Thanks to a tip from @GreenA_V, I stumbled across this article about Intel’s battle between face-to-face meetings and virtual. Even Cisco is measuring the value of F2F vs. virtual. With cost-cutting budgets and sustainable thinking, meeting planners are all starting to accept the reality of the virtual world. For the most part.

Intel hit backlash from some shareholders because, while they didn’t mind a combination of the two, quite a few shareholders wanted to keep the physical meeting on the table as an option. The article quotes a shareholder resolution that states, “Face-to-face annual meetings allow for an unfiltered dialogue between shareholders and management.”

I think this is the most important point to drive home. Accountability. Virtual accountability is a far cry from face-to-face questions that put management on the spot and make them own up to their strengths and weaknesses alike. Immediately.

And from our clients we’ve also heard that next to content, face-to-face interaction is the single greatest reason they attend meetings. Sure, you can host a web cast that provides a content-rich experience, and you can even initiate networking through Twitter streams and other modes (if your attendee base is tech-savvy). But you lose the magic of being in the same room with like-minded individuals that perhaps you only engage with long distance normally anyway.

Integress also experienced unusually low attendee engagement with web casts as an alternative to face-to-face meetings. One of our clients has a long history of scientific meetings that provide outlets for discovering and dispersing cutting edge information of timely topics that are well-covered by both the media and top scientists. You would think busy doctors and researchers would appreciate web casts that allow them to get more done in a day.

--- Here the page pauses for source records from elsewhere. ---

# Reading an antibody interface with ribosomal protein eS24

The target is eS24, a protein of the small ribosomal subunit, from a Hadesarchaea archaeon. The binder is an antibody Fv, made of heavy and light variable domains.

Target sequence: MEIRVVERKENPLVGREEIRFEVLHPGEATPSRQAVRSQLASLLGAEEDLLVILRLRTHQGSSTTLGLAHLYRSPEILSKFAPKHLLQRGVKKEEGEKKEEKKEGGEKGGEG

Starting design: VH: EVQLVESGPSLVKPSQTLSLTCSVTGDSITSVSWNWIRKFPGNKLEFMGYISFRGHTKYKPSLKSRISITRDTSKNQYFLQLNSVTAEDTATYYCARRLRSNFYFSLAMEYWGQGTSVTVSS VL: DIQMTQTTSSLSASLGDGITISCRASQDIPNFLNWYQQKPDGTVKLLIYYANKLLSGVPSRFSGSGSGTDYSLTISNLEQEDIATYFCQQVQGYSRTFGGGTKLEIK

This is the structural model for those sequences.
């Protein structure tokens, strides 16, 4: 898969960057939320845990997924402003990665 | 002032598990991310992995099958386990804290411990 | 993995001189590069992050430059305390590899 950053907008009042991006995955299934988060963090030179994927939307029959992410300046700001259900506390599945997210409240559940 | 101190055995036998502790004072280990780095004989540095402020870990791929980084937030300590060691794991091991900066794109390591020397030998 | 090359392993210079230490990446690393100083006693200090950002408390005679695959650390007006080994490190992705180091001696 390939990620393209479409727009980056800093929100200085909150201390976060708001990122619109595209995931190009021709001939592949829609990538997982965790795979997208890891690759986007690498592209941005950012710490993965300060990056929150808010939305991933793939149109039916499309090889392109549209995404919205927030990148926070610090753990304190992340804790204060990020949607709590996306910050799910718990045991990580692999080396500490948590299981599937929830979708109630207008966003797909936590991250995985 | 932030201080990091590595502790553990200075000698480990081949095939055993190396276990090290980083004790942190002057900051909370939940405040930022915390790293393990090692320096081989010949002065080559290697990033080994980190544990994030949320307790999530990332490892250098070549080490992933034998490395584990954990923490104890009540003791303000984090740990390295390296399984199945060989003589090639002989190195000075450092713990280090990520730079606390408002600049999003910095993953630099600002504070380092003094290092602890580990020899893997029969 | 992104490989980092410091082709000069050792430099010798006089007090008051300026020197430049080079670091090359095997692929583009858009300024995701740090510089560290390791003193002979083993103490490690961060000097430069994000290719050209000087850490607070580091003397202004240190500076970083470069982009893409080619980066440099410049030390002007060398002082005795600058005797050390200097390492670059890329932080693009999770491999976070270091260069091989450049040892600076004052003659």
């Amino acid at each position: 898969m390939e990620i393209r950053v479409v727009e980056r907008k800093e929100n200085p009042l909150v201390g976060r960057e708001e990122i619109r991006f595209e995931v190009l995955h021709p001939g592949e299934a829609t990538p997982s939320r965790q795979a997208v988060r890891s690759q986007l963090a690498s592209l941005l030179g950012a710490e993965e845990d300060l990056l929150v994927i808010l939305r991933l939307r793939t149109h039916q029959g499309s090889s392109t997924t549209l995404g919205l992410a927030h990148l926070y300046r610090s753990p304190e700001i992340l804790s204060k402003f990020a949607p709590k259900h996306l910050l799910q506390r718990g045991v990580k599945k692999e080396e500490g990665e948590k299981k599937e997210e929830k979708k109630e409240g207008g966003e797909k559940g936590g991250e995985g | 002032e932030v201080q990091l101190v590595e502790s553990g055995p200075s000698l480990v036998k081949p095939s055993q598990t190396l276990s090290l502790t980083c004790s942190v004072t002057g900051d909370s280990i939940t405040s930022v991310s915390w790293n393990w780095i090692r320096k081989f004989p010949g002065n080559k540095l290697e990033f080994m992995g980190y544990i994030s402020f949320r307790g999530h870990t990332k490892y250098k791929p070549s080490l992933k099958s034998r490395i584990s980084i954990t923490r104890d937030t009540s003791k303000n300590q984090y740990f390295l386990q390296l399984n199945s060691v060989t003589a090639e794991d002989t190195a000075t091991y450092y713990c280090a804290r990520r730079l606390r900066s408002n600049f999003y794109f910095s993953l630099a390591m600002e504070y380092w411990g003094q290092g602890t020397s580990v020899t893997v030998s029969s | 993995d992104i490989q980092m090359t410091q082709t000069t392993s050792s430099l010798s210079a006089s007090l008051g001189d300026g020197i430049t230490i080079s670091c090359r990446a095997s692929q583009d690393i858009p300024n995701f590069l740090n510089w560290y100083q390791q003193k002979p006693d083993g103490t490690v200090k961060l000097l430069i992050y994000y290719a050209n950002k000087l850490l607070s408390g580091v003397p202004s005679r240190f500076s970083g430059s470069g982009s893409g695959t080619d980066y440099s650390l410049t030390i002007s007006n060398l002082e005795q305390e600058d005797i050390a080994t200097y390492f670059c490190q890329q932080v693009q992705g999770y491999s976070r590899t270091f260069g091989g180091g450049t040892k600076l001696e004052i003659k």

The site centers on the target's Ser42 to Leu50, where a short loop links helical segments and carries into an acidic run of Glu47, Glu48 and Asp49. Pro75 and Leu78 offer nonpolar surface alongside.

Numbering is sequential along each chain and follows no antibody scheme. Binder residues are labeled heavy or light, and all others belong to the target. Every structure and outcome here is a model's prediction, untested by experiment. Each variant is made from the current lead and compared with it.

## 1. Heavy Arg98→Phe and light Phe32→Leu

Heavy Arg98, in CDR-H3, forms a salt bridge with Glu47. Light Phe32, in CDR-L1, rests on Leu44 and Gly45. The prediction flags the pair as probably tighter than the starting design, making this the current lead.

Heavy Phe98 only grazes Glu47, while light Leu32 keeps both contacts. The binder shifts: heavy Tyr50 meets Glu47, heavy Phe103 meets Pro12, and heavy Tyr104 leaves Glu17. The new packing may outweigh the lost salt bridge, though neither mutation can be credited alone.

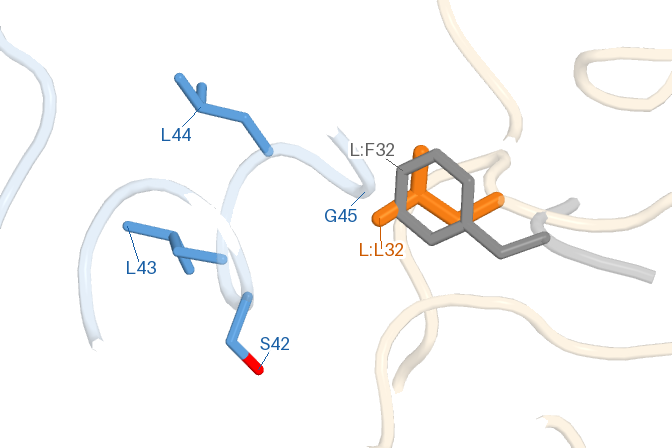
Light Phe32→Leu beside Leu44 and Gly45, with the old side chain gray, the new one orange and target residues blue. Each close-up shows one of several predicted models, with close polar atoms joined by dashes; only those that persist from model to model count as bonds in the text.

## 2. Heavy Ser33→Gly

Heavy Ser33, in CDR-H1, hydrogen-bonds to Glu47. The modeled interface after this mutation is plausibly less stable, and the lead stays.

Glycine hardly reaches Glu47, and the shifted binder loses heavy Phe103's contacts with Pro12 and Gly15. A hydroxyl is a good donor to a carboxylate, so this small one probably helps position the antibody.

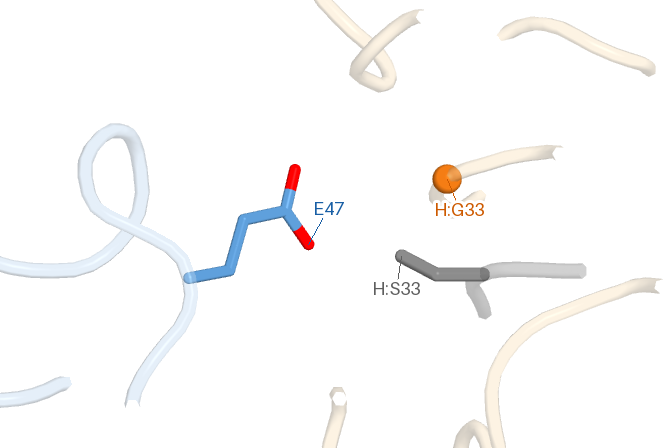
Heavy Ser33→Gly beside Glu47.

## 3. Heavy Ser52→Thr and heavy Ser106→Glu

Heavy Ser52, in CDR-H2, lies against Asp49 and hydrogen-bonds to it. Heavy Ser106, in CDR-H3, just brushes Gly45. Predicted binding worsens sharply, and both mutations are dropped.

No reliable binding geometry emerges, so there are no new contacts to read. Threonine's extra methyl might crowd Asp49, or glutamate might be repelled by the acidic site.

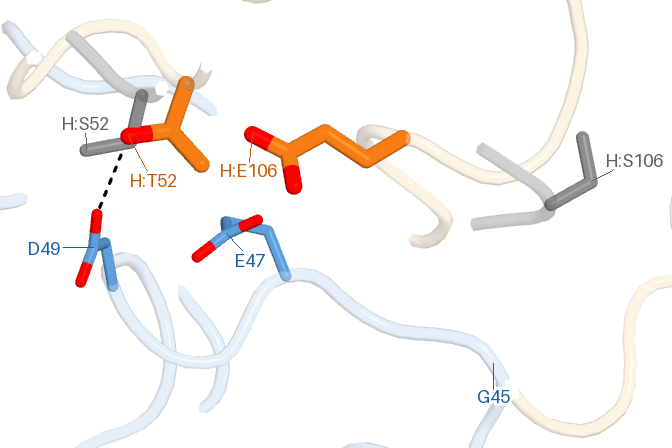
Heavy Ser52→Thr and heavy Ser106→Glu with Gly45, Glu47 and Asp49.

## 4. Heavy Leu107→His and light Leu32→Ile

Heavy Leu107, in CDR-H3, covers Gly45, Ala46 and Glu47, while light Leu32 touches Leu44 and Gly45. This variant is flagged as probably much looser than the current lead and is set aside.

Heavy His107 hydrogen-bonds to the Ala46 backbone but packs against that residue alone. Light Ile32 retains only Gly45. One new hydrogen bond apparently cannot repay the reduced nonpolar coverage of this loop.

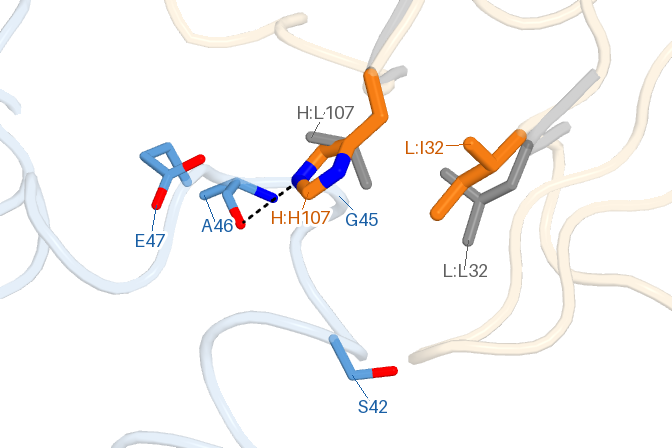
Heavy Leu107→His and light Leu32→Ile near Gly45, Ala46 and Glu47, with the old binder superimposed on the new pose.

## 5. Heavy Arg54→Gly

We found that when comparing web casts that offered similar information to face-to-face meetings held the same year, F2F stood out head and shoulders above…much to our surprise. We promoted both in similar ways, through eblasts, member updates, and on the association web site. The numbers don’t lie.

  • After promoting the web cast series for 8 months, only 2% of the expected registrations were realized.
  • After promoting the face-to-face event for 3 months, 100%+ of the expected registrations were realized.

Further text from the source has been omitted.